━━━ Dataset entries ━━━

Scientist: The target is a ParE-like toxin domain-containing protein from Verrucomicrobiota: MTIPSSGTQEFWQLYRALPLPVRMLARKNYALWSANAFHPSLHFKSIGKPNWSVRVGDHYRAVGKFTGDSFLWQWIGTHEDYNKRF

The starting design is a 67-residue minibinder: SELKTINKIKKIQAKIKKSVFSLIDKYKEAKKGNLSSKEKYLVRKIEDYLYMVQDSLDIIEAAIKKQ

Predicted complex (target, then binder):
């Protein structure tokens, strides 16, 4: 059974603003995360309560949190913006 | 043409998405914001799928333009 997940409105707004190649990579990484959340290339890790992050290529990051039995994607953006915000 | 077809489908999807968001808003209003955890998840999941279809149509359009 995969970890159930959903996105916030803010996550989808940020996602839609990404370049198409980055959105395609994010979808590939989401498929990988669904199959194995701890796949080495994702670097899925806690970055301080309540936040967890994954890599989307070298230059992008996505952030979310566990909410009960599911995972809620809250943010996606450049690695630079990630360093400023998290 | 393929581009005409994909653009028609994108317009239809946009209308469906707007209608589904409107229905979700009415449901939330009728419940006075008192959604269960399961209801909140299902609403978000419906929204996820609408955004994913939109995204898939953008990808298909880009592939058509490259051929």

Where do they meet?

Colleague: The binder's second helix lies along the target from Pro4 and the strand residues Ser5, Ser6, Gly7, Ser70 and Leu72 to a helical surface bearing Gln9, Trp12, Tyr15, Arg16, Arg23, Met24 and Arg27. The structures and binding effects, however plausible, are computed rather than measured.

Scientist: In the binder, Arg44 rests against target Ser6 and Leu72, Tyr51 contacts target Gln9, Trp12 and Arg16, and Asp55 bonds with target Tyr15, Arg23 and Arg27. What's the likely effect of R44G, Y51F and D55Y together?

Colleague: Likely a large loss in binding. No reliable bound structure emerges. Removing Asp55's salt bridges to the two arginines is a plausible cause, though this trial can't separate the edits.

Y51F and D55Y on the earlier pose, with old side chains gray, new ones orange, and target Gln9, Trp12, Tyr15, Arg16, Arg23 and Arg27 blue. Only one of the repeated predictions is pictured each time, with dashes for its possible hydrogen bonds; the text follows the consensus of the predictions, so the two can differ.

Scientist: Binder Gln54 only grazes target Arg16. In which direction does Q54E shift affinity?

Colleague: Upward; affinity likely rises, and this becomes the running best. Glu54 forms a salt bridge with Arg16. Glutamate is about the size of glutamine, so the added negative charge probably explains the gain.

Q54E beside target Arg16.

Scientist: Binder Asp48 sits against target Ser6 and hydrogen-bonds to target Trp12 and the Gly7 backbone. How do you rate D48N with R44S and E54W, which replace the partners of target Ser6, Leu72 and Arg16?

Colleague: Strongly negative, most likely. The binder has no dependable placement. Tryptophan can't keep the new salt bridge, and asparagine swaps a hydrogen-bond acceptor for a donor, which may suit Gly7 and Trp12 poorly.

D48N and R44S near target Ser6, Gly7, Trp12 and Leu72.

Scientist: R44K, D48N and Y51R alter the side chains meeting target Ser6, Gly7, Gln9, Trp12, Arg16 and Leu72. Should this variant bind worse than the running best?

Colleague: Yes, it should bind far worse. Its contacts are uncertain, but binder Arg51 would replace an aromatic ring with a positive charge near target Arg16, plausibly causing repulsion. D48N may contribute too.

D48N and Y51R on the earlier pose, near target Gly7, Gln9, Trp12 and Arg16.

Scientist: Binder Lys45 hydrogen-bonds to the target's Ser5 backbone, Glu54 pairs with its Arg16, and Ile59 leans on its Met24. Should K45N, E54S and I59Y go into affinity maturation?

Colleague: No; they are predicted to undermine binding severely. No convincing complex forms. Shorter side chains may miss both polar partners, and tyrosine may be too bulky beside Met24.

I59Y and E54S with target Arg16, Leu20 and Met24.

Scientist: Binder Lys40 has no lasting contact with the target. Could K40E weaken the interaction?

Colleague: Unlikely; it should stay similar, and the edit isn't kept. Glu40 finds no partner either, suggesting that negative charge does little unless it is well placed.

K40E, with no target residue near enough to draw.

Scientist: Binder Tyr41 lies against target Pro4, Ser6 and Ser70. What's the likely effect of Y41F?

━━━
━━━ Dataset entries ━━━

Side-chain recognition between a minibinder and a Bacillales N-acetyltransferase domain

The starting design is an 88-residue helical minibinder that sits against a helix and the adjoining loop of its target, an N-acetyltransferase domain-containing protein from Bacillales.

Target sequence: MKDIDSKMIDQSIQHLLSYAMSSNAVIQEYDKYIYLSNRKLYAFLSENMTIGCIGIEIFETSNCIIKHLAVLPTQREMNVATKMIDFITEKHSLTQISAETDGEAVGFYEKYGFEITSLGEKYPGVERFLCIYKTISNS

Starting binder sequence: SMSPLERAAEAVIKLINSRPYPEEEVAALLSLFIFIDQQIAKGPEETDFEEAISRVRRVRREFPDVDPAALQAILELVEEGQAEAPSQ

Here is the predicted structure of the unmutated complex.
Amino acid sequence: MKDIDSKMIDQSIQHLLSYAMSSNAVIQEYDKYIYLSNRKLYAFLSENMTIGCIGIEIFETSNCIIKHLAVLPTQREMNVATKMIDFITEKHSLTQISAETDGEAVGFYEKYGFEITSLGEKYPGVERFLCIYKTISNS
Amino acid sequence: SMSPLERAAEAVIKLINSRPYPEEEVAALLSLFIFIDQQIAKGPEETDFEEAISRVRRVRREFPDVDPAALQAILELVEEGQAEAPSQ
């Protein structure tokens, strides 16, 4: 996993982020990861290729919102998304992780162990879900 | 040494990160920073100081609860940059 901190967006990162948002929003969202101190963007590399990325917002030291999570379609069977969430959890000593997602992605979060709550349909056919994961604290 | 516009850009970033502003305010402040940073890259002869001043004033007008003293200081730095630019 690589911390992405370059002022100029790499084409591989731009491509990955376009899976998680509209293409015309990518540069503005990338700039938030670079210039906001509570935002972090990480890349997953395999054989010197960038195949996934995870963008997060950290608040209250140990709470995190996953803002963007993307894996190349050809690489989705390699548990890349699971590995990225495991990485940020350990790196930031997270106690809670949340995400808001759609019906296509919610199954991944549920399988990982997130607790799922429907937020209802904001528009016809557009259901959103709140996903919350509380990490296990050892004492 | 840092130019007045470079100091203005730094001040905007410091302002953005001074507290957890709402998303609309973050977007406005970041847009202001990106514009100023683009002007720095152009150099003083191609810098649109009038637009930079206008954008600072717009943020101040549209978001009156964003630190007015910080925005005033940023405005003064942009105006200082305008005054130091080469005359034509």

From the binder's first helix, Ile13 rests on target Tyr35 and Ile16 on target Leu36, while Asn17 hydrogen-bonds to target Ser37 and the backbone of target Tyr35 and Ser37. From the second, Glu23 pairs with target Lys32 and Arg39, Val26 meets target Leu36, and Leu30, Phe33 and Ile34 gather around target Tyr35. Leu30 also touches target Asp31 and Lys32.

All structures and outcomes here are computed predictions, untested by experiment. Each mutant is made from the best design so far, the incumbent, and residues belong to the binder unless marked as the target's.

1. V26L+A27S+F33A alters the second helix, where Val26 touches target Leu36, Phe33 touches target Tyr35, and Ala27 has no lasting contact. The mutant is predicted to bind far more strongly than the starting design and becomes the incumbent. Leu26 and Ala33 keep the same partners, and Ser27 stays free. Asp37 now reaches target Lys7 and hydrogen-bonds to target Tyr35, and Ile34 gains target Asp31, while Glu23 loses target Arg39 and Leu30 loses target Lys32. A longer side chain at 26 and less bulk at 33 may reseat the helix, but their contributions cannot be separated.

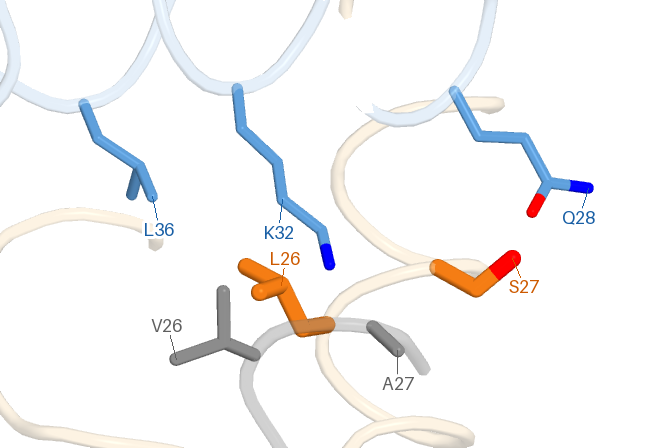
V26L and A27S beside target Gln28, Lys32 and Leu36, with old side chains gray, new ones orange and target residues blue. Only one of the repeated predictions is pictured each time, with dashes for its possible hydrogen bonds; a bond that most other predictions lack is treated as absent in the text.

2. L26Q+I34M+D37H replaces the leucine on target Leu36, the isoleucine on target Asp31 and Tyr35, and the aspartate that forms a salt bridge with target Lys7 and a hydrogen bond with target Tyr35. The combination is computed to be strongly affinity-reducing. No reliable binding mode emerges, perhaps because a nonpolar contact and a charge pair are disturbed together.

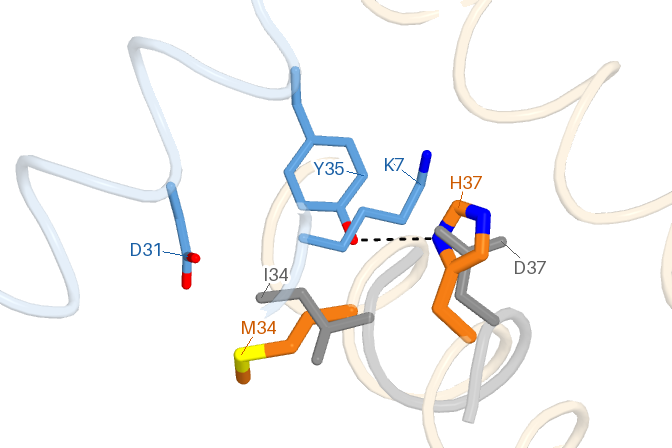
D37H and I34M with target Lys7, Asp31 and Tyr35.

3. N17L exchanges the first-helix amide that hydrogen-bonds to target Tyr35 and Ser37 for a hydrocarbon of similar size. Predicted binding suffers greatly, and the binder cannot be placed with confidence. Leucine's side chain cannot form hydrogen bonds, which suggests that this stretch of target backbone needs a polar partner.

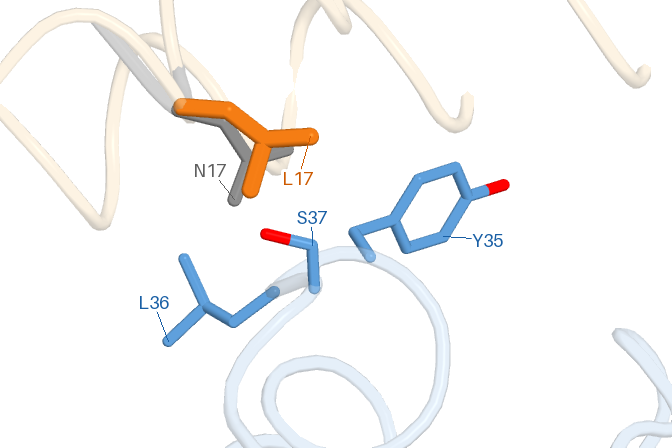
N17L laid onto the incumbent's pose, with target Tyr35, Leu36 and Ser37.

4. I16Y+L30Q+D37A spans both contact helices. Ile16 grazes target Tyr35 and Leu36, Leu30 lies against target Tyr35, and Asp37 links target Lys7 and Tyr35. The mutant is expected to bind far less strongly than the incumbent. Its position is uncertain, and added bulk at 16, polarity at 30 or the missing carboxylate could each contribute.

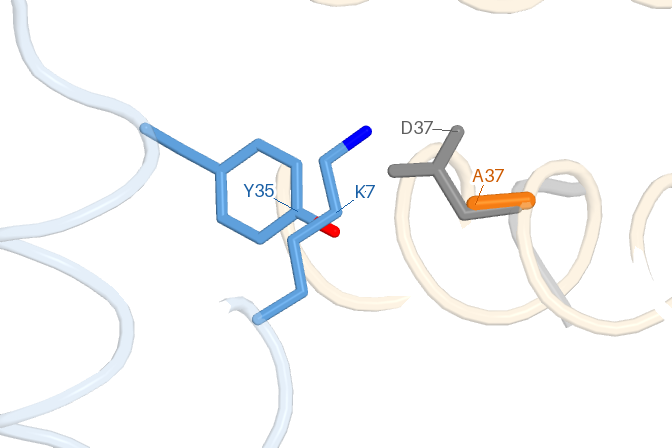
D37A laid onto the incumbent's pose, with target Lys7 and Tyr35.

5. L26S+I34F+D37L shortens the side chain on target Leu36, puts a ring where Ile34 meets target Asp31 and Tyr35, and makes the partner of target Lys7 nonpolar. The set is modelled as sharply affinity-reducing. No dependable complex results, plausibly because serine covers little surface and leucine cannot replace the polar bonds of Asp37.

━━━

What needs to be done => Return, with no change at all, every line in the entries above from the line containing "Scientist: Binder Asp48" through the line containing "D48N and R44S".

Task output =>
Scientist: Binder Asp48 sits against target Ser6 and hydrogen-bonds to target Trp12 and the Gly7 backbone. How do you rate D48N with R44S and E54W, which replace the partners of target Ser6, Leu72 and Arg16?

Colleague: Strongly negative, most likely. The binder has no dependable placement. Tryptophan can't keep the new salt bridge, and asparagine swaps a hydrogen-bond acceptor for a donor, which may suit Gly7 and Trp12 poorly.

D48N and R44S near target Ser6, Gly7, Trp12 and Leu72.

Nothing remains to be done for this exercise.